_DATA SHOWN_.
━━━━━━━━━━━━━━━━━━━━
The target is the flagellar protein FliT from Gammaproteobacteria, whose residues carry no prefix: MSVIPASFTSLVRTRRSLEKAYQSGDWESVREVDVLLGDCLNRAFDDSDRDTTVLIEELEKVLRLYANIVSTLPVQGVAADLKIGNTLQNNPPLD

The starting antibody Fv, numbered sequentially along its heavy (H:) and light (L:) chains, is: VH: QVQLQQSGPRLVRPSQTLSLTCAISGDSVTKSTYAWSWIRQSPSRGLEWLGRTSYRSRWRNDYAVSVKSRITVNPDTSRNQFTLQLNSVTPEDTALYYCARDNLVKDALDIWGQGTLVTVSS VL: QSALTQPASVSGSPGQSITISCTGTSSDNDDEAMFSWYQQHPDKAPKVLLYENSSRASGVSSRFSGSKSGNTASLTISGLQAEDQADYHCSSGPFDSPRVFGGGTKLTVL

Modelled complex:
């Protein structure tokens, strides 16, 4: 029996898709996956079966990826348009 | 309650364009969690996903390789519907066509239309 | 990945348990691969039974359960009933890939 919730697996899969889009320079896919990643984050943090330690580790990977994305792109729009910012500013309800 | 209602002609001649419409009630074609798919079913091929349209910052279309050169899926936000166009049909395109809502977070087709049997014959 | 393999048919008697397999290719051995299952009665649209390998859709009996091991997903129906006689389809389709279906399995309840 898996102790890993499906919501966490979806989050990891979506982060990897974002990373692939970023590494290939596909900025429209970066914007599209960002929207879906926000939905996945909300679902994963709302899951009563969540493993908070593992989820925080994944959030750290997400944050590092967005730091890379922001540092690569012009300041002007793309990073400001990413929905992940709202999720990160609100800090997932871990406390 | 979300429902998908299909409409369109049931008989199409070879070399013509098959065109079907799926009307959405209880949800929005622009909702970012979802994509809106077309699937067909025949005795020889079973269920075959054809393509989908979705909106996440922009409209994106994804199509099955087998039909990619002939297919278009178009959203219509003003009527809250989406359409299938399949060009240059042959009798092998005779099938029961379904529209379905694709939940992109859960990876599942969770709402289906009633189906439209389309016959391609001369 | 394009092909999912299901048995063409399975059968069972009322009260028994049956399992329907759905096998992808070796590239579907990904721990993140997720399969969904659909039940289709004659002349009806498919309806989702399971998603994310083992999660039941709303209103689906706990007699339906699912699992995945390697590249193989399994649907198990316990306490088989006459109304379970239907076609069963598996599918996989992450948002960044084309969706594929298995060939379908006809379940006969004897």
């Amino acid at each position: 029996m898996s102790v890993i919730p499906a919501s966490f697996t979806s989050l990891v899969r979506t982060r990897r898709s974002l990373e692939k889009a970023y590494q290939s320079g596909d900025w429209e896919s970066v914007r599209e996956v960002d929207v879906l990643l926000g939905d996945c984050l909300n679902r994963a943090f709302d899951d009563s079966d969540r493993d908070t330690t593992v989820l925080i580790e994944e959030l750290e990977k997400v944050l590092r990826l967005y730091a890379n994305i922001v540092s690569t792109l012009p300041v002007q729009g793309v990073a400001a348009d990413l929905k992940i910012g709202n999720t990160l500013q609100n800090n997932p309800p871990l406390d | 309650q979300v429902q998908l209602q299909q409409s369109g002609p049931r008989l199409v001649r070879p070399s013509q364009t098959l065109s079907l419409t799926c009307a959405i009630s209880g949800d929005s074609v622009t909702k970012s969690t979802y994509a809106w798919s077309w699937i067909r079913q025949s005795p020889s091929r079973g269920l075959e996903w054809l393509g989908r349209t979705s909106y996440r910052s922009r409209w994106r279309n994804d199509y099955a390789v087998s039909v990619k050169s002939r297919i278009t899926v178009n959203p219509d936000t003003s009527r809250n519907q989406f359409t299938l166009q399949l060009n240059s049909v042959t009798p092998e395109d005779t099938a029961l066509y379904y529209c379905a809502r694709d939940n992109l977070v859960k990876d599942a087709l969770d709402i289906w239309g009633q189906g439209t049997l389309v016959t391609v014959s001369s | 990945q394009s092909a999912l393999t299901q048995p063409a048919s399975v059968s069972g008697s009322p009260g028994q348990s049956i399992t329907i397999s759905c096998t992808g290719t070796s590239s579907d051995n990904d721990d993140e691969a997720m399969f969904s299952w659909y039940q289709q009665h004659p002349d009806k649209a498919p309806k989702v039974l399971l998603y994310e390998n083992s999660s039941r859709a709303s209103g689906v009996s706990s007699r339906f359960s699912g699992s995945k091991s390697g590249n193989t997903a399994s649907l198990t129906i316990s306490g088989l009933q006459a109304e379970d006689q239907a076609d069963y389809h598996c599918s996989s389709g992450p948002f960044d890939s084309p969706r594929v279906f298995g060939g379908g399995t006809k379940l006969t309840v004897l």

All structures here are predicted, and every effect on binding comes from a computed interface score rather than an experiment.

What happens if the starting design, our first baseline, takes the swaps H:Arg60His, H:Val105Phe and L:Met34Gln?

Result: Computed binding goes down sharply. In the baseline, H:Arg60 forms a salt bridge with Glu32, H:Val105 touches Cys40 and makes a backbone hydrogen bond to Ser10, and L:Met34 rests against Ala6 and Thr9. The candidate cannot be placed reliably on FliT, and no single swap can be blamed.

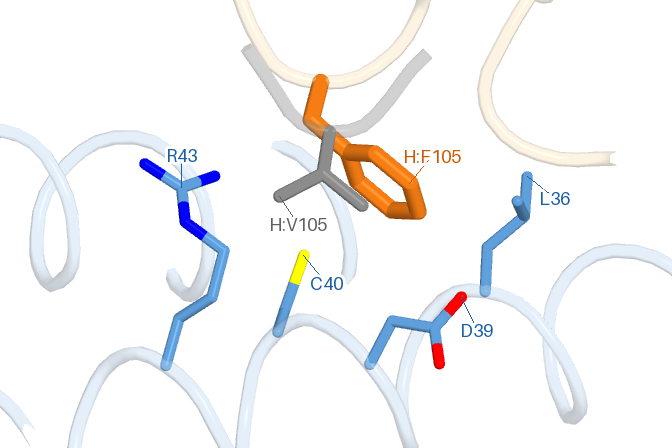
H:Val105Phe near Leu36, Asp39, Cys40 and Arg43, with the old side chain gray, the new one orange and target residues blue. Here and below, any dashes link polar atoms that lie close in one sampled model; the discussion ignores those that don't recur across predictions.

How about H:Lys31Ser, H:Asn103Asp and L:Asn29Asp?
━━━━━━━━━━━━━━━━━━━━
_AIM OF THE TASK_. Pull each line that includes the word "FliT" out of the material above.

_RESPONSE TO THIS EXERCISE_.
The target is the flagellar protein FliT from Gammaproteobacteria, whose residues carry no prefix: MSVIPASFTSLVRTRRSLEKAYQSGDWESVREVDVLLGDCLNRAFDDSDRDTTVLIEELEKVLRLYANIVSTLPVQGVAADLKIGNTLQNNPPLD
Result: Computed binding goes down sharply. In the baseline, H:Arg60 forms a salt bridge with Glu32, H:Val105 touches Cys40 and makes a backbone hydrogen bond to Ser10, and L:Met34 rests against Ala6 and Thr9. The candidate cannot be placed reliably on FliT, and no single swap can be blamed.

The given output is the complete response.